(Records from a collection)
★ ★ ★ ★ ★

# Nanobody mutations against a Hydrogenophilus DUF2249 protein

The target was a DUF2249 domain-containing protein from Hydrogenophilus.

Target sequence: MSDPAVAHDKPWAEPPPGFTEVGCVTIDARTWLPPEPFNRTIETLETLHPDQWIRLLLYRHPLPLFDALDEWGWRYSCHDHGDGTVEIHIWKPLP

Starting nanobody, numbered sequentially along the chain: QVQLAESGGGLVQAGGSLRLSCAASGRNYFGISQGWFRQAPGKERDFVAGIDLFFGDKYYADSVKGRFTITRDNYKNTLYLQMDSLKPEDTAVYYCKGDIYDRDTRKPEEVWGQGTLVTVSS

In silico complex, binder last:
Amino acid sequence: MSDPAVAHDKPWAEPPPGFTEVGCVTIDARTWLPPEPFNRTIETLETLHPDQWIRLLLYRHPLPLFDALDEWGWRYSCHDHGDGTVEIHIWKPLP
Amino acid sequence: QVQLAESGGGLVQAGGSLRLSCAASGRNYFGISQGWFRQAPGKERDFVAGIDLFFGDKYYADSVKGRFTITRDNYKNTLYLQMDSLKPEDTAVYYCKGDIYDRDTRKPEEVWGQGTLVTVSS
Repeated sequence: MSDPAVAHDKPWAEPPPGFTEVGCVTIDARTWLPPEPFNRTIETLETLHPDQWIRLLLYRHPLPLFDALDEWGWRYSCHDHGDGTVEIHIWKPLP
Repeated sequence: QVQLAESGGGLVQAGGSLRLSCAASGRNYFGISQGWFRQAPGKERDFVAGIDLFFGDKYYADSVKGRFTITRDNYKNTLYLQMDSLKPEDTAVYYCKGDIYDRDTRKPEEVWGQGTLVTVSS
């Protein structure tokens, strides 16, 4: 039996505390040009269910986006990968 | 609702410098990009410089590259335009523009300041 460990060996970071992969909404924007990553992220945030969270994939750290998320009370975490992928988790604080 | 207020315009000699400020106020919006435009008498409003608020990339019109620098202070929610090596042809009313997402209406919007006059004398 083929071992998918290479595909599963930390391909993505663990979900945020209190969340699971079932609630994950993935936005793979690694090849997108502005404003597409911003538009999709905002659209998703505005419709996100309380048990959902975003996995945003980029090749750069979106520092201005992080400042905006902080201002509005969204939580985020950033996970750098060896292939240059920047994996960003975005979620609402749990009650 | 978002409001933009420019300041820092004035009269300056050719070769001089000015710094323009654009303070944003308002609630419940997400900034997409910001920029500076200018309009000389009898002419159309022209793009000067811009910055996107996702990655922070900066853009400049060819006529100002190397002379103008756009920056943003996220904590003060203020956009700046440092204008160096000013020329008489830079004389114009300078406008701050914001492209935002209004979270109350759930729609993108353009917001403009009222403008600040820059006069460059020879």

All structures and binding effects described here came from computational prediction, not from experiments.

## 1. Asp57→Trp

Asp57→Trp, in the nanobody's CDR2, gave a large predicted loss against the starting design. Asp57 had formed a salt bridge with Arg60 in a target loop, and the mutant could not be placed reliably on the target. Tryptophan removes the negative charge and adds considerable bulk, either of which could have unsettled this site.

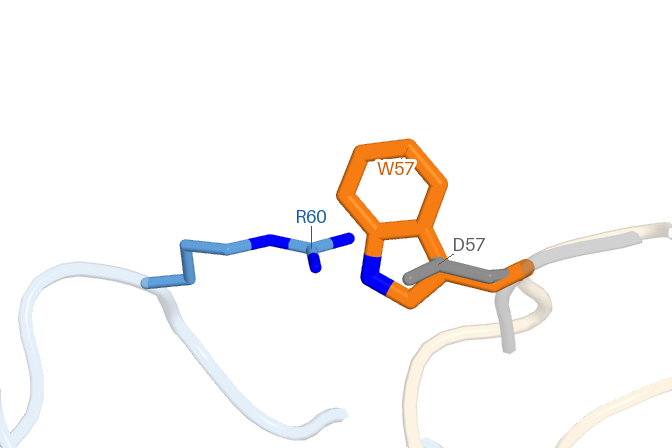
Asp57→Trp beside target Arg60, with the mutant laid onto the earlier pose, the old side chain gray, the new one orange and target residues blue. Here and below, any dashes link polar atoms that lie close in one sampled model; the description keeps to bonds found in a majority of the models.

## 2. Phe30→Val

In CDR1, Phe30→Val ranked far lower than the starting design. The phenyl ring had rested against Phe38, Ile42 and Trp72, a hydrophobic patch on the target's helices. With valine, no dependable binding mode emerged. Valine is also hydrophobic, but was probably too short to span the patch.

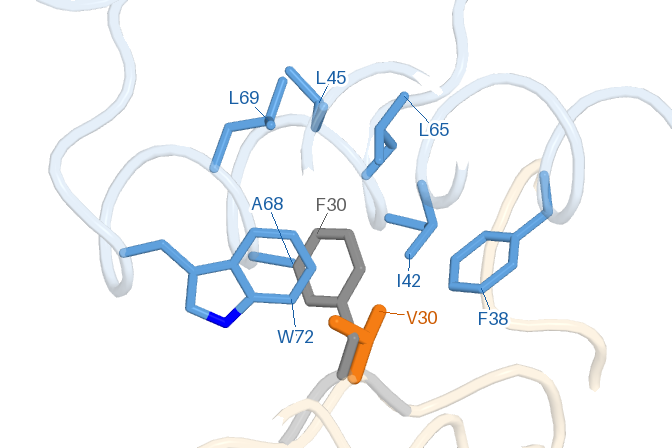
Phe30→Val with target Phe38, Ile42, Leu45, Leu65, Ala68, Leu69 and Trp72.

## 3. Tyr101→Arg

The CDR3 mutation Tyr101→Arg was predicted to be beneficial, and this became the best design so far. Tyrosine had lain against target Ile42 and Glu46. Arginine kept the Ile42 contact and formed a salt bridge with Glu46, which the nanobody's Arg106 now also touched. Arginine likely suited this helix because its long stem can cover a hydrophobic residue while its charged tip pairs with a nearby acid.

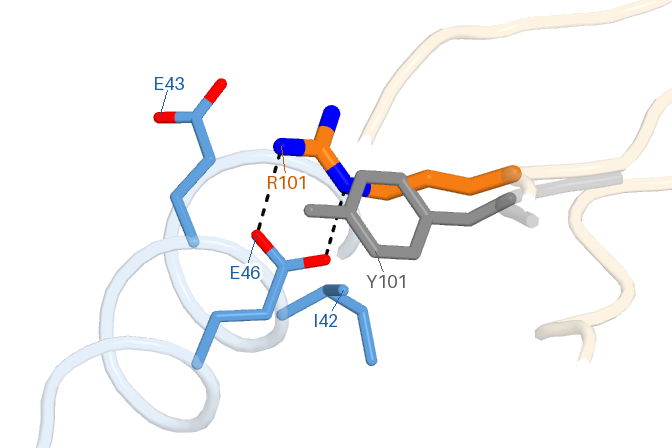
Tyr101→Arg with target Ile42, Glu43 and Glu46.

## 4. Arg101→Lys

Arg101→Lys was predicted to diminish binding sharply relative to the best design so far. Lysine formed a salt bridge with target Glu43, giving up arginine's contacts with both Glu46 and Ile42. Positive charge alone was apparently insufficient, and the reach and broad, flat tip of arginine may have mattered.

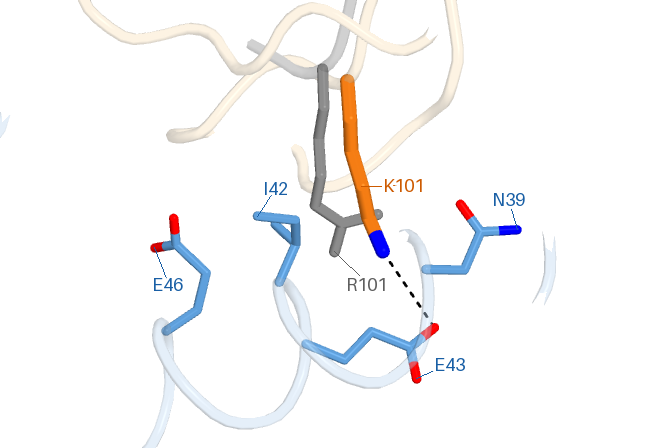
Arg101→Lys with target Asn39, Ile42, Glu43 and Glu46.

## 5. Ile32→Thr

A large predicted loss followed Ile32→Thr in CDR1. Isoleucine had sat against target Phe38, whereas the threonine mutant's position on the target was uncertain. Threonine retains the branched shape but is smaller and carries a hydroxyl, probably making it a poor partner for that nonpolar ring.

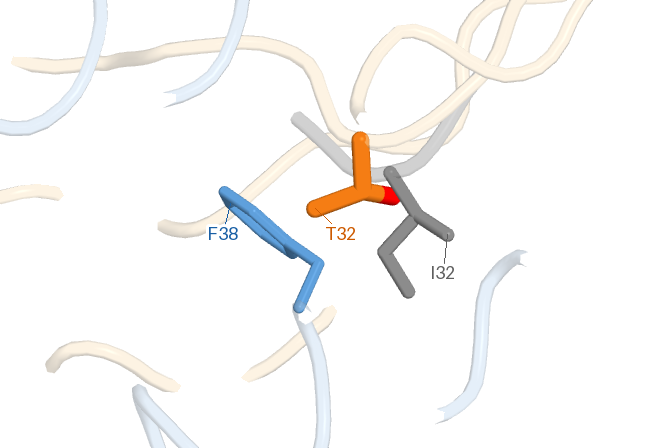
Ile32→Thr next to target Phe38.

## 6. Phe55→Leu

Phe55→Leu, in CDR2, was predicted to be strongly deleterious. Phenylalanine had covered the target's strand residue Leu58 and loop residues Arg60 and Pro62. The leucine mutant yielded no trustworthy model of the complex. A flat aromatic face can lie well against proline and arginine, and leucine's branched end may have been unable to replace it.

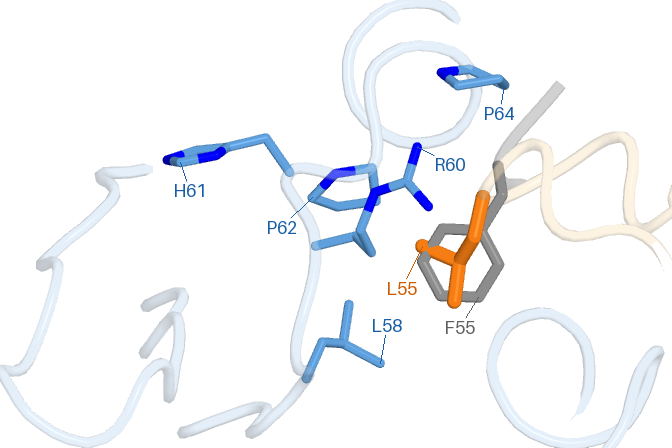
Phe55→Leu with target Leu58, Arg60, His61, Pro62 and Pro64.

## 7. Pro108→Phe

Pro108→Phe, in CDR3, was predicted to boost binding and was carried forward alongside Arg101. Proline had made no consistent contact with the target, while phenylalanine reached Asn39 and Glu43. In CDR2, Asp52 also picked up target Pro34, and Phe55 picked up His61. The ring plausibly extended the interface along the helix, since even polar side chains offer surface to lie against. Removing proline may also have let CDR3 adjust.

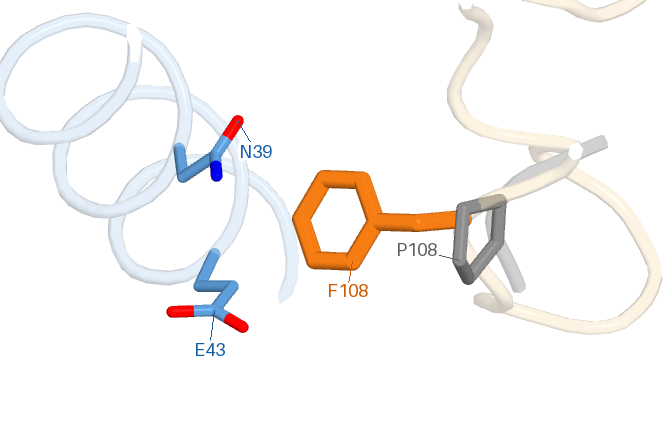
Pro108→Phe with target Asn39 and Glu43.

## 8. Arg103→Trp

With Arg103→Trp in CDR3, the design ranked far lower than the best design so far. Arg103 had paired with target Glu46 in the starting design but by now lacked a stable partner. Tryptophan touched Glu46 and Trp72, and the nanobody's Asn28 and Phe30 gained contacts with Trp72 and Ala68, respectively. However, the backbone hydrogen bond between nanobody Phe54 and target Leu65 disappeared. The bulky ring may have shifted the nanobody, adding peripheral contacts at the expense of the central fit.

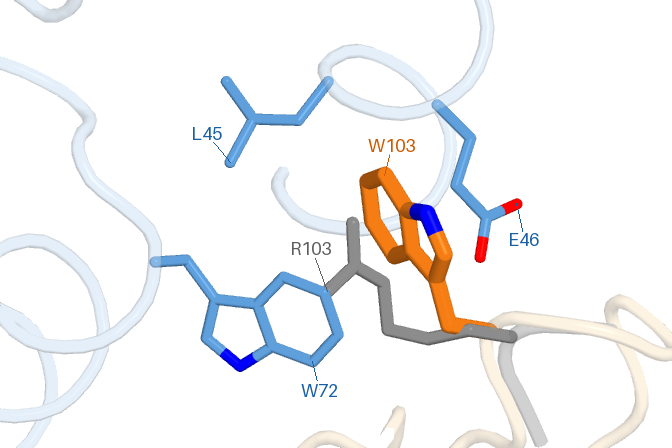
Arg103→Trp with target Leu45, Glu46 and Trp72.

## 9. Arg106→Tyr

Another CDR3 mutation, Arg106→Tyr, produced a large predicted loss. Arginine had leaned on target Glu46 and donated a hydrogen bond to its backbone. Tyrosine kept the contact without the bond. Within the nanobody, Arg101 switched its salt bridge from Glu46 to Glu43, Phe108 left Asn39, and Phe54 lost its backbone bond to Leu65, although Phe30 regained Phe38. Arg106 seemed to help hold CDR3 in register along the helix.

★ ★ ★ ★ ★

■ ACTIVITY: For each record above, write it out exactly and omit any picture.

■ EXERCISE RESULT:
# Nanobody mutations against a Hydrogenophilus DUF2249 protein

The target was a DUF2249 domain-containing protein from Hydrogenophilus.

Target sequence: MSDPAVAHDKPWAEPPPGFTEVGCVTIDARTWLPPEPFNRTIETLETLHPDQWIRLLLYRHPLPLFDALDEWGWRYSCHDHGDGTVEIHIWKPLP

Starting nanobody, numbered sequentially along the chain: QVQLAESGGGLVQAGGSLRLSCAASGRNYFGISQGWFRQAPGKERDFVAGIDLFFGDKYYADSVKGRFTITRDNYKNTLYLQMDSLKPEDTAVYYCKGDIYDRDTRKPEEVWGQGTLVTVSS

In silico complex, binder last:
Amino acid sequence: MSDPAVAHDKPWAEPPPGFTEVGCVTIDARTWLPPEPFNRTIETLETLHPDQWIRLLLYRHPLPLFDALDEWGWRYSCHDHGDGTVEIHIWKPLP
Amino acid sequence: QVQLAESGGGLVQAGGSLRLSCAASGRNYFGISQGWFRQAPGKERDFVAGIDLFFGDKYYADSVKGRFTITRDNYKNTLYLQMDSLKPEDTAVYYCKGDIYDRDTRKPEEVWGQGTLVTVSS
Repeated sequence: MSDPAVAHDKPWAEPPPGFTEVGCVTIDARTWLPPEPFNRTIETLETLHPDQWIRLLLYRHPLPLFDALDEWGWRYSCHDHGDGTVEIHIWKPLP
Repeated sequence: QVQLAESGGGLVQAGGSLRLSCAASGRNYFGISQGWFRQAPGKERDFVAGIDLFFGDKYYADSVKGRFTITRDNYKNTLYLQMDSLKPEDTAVYYCKGDIYDRDTRKPEEVWGQGTLVTVSS
């Protein structure tokens, strides 16, 4: 039996505390040009269910986006990968 | 609702410098990009410089590259335009523009300041 460990060996970071992969909404924007990553992220945030969270994939750290998320009370975490992928988790604080 | 207020315009000699400020106020919006435009008498409003608020990339019109620098202070929610090596042809009313997402209406919007006059004398 083929071992998918290479595909599963930390391909993505663990979900945020209190969340699971079932609630994950993935936005793979690694090849997108502005404003597409911003538009999709905002659209998703505005419709996100309380048990959902975003996995945003980029090749750069979106520092201005992080400042905006902080201002509005969204939580985020950033996970750098060896292939240059920047994996960003975005979620609402749990009650 | 978002409001933009420019300041820092004035009269300056050719070769001089000015710094323009654009303070944003308002609630419940997400900034997409910001920029500076200018309009000389009898002419159309022209793009000067811009910055996107996702990655922070900066853009400049060819006529100002190397002379103008756009920056943003996220904590003060203020956009700046440092204008160096000013020329008489830079004389114009300078406008701050914001492209935002209004979270109350759930729609993108353009917001403009009222403008600040820059006069460059020879």

All structures and binding effects described here came from computational prediction, not from experiments.

## 1. Asp57→Trp

Asp57→Trp, in the nanobody's CDR2, gave a large predicted loss against the starting design. Asp57 had formed a salt bridge with Arg60 in a target loop, and the mutant could not be placed reliably on the target. Tryptophan removes the negative charge and adds considerable bulk, either of which could have unsettled this site.

Asp57→Trp beside target Arg60, with the mutant laid onto the earlier pose, the old side chain gray, the new one orange and target residues blue. Here and below, any dashes link polar atoms that lie close in one sampled model; the description keeps to bonds found in a majority of the models.

## 2. Phe30→Val

In CDR1, Phe30→Val ranked far lower than the starting design. The phenyl ring had rested against Phe38, Ile42 and Trp72, a hydrophobic patch on the target's helices. With valine, no dependable binding mode emerged. Valine is also hydrophobic, but was probably too short to span the patch.

Phe30→Val with target Phe38, Ile42, Leu45, Leu65, Ala68, Leu69 and Trp72.

## 3. Tyr101→Arg

The CDR3 mutation Tyr101→Arg was predicted to be beneficial, and this became the best design so far. Tyrosine had lain against target Ile42 and Glu46. Arginine kept the Ile42 contact and formed a salt bridge with Glu46, which the nanobody's Arg106 now also touched. Arginine likely suited this helix because its long stem can cover a hydrophobic residue while its charged tip pairs with a nearby acid.

Tyr101→Arg with target Ile42, Glu43 and Glu46.

## 4. Arg101→Lys

Arg101→Lys was predicted to diminish binding sharply relative to the best design so far. Lysine formed a salt bridge with target Glu43, giving up arginine's contacts with both Glu46 and Ile42. Positive charge alone was apparently insufficient, and the reach and broad, flat tip of arginine may have mattered.

Arg101→Lys with target Asn39, Ile42, Glu43 and Glu46.

## 5. Ile32→Thr

A large predicted loss followed Ile32→Thr in CDR1. Isoleucine had sat against target Phe38, whereas the threonine mutant's position on the target was uncertain. Threonine retains the branched shape but is smaller and carries a hydroxyl, probably making it a poor partner for that nonpolar ring.

Ile32→Thr next to target Phe38.

## 6. Phe55→Leu

Phe55→Leu, in CDR2, was predicted to be strongly deleterious. Phenylalanine had covered the target's strand residue Leu58 and loop residues Arg60 and Pro62. The leucine mutant yielded no trustworthy model of the complex. A flat aromatic face can lie well against proline and arginine, and leucine's branched end may have been unable to replace it.

Phe55→Leu with target Leu58, Arg60, His61, Pro62 and Pro64.

## 7. Pro108→Phe

Pro108→Phe, in CDR3, was predicted to boost binding and was carried forward alongside Arg101. Proline had made no consistent contact with the target, while phenylalanine reached Asn39 and Glu43. In CDR2, Asp52 also picked up target Pro34, and Phe55 picked up His61. The ring plausibly extended the interface along the helix, since even polar side chains offer surface to lie against. Removing proline may also have let CDR3 adjust.

Pro108→Phe with target Asn39 and Glu43.

## 8. Arg103→Trp

With Arg103→Trp in CDR3, the design ranked far lower than the best design so far. Arg103 had paired with target Glu46 in the starting design but by now lacked a stable partner. Tryptophan touched Glu46 and Trp72, and the nanobody's Asn28 and Phe30 gained contacts with Trp72 and Ala68, respectively. However, the backbone hydrogen bond between nanobody Phe54 and target Leu65 disappeared. The bulky ring may have shifted the nanobody, adding peripheral contacts at the expense of the central fit.

Arg103→Trp with target Leu45, Glu46 and Trp72.

## 9. Arg106→Tyr

Another CDR3 mutation, Arg106→Tyr, produced a large predicted loss. Arginine had leaned on target Glu46 and donated a hydrogen bond to its backbone. Tyrosine kept the contact without the bond. Within the nanobody, Arg101 switched its salt bridge from Glu46 to Glu43, Phe108 left Asn39, and Phe54 lost its backbone bond to Leu65, although Phe30 regained Phe38. Arg106 seemed to help hold CDR3 in register along the helix.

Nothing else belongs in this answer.